Parmi les politiques pouvant faire une différence cruciale, on peut citer celles qui ciblent le lien entre la santé financière des ménages, des entreprises et du secteur financier. Par exemple, en réponse aux premiers confinements et aux restrictions imposées à la mobilité, de nombreux gouvernements ont soutenu les ménages et les entreprises par des transferts d’argent et des outils de politique financière tels que les moratoires sur la dette. Ces programmes ont apporté un soutien indispensable aux ménages et aux petites entreprises et ont contribué à éviter une vague d’insolvabilités qui aurait pu mettre en péril la stabilité du secteur financier.

De même, les pouvoirs publics, les banques centrales et les autorités de régulation ont fait appel à divers outils de politique générale pour venir en aide aux institutions financières et empêcher les risques dans le secteur financier de se propager à d’autres parties de l’économie.
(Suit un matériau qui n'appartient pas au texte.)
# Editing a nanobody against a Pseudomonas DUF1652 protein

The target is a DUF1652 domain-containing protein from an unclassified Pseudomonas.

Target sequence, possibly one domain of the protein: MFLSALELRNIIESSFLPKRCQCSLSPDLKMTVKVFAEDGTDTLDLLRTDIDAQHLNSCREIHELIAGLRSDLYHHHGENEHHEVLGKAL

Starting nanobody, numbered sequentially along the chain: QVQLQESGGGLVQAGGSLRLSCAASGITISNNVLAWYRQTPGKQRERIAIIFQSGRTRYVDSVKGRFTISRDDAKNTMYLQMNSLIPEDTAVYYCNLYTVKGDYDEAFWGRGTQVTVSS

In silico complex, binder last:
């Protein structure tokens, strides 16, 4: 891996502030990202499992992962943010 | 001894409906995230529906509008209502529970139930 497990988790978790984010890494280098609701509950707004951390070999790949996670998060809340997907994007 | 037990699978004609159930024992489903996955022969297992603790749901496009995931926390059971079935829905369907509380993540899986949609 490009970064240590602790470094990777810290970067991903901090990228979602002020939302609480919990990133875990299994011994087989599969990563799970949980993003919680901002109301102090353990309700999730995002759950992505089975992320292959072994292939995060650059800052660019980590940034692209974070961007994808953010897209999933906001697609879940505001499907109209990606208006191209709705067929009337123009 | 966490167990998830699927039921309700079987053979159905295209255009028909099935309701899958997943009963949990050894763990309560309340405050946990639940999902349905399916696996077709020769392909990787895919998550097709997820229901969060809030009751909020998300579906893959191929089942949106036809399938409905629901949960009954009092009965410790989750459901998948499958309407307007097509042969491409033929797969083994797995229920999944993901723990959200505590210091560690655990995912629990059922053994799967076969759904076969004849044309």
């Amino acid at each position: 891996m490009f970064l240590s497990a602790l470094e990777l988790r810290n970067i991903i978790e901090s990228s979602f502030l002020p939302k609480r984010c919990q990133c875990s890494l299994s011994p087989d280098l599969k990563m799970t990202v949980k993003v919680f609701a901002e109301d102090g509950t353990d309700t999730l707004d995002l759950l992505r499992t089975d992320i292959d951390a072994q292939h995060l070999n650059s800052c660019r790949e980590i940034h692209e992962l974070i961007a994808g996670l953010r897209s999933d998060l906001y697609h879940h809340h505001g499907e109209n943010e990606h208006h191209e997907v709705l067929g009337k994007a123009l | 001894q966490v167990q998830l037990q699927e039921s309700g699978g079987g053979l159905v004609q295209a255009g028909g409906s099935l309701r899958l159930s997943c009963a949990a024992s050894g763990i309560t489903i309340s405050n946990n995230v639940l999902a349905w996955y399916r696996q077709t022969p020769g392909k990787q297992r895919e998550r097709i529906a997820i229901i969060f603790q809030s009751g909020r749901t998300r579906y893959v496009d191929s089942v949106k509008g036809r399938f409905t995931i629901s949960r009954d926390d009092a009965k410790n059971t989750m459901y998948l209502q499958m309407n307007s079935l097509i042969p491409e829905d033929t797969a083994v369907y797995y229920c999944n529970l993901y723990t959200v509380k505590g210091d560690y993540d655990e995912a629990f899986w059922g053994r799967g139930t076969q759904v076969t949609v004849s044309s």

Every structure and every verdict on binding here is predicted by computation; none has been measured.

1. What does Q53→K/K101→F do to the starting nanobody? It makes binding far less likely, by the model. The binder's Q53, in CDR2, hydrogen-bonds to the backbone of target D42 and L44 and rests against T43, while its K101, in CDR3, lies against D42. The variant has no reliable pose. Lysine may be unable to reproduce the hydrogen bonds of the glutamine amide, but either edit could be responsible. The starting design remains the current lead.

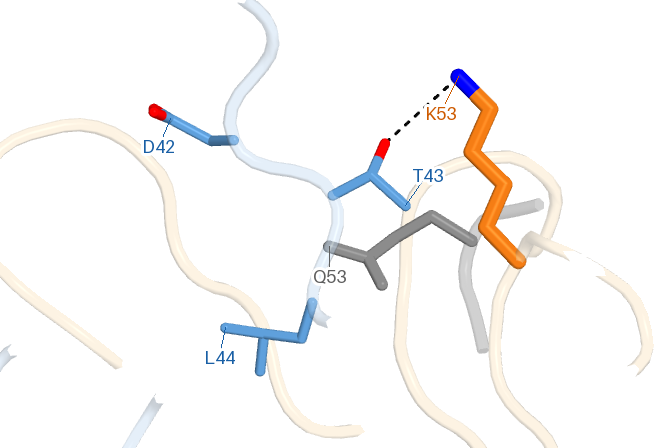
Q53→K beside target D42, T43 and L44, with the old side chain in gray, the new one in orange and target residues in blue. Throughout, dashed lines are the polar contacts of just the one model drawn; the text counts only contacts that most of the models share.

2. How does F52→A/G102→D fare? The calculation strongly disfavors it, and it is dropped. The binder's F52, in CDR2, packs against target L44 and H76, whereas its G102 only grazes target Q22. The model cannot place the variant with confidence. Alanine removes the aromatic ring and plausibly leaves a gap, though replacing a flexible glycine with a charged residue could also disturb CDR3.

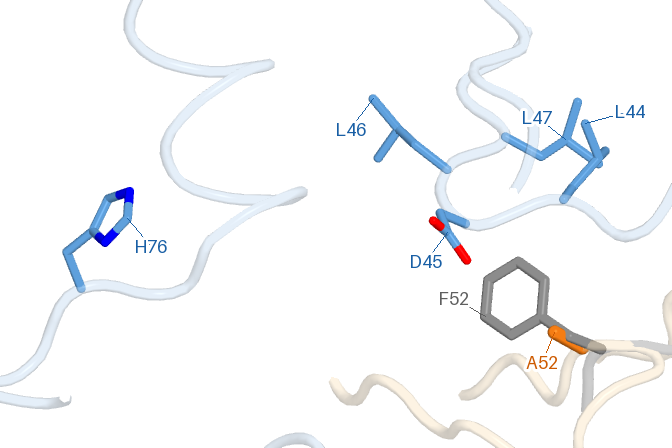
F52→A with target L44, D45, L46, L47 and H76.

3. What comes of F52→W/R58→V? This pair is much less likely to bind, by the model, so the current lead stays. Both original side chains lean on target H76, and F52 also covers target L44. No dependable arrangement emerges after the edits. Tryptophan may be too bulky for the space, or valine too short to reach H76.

Les banques centrales ont abaissé les taux d’intérêt et assoupli les conditions de liquidité, ce qui a facilité le refinancement des banques commerciales et d’institutions financières non bancaires telles que les établissements de microfinance, leur permettant ainsi de continuer à fournir des crédits aux ménages et aux entreprises.

La réponse à la crise devra également inclure des politiques qui tiennent compte des risques découlant des niveaux élevés de la dette souveraine afin de garantir que les pouvoirs publics préservent leur capacité à soutenir efficacement la reprise. Il s’agit d’une priorité d’action importante, car des niveaux élevés d’endettement public réduisent la capacité des gouvernements à investir dans des filets de sécurité sociale susceptibles de contrer l’impact de la crise sur la pauvreté et les inégalités et d’apporter un soutien aux ménages et aux entreprises en cas de revers pendant la reprise.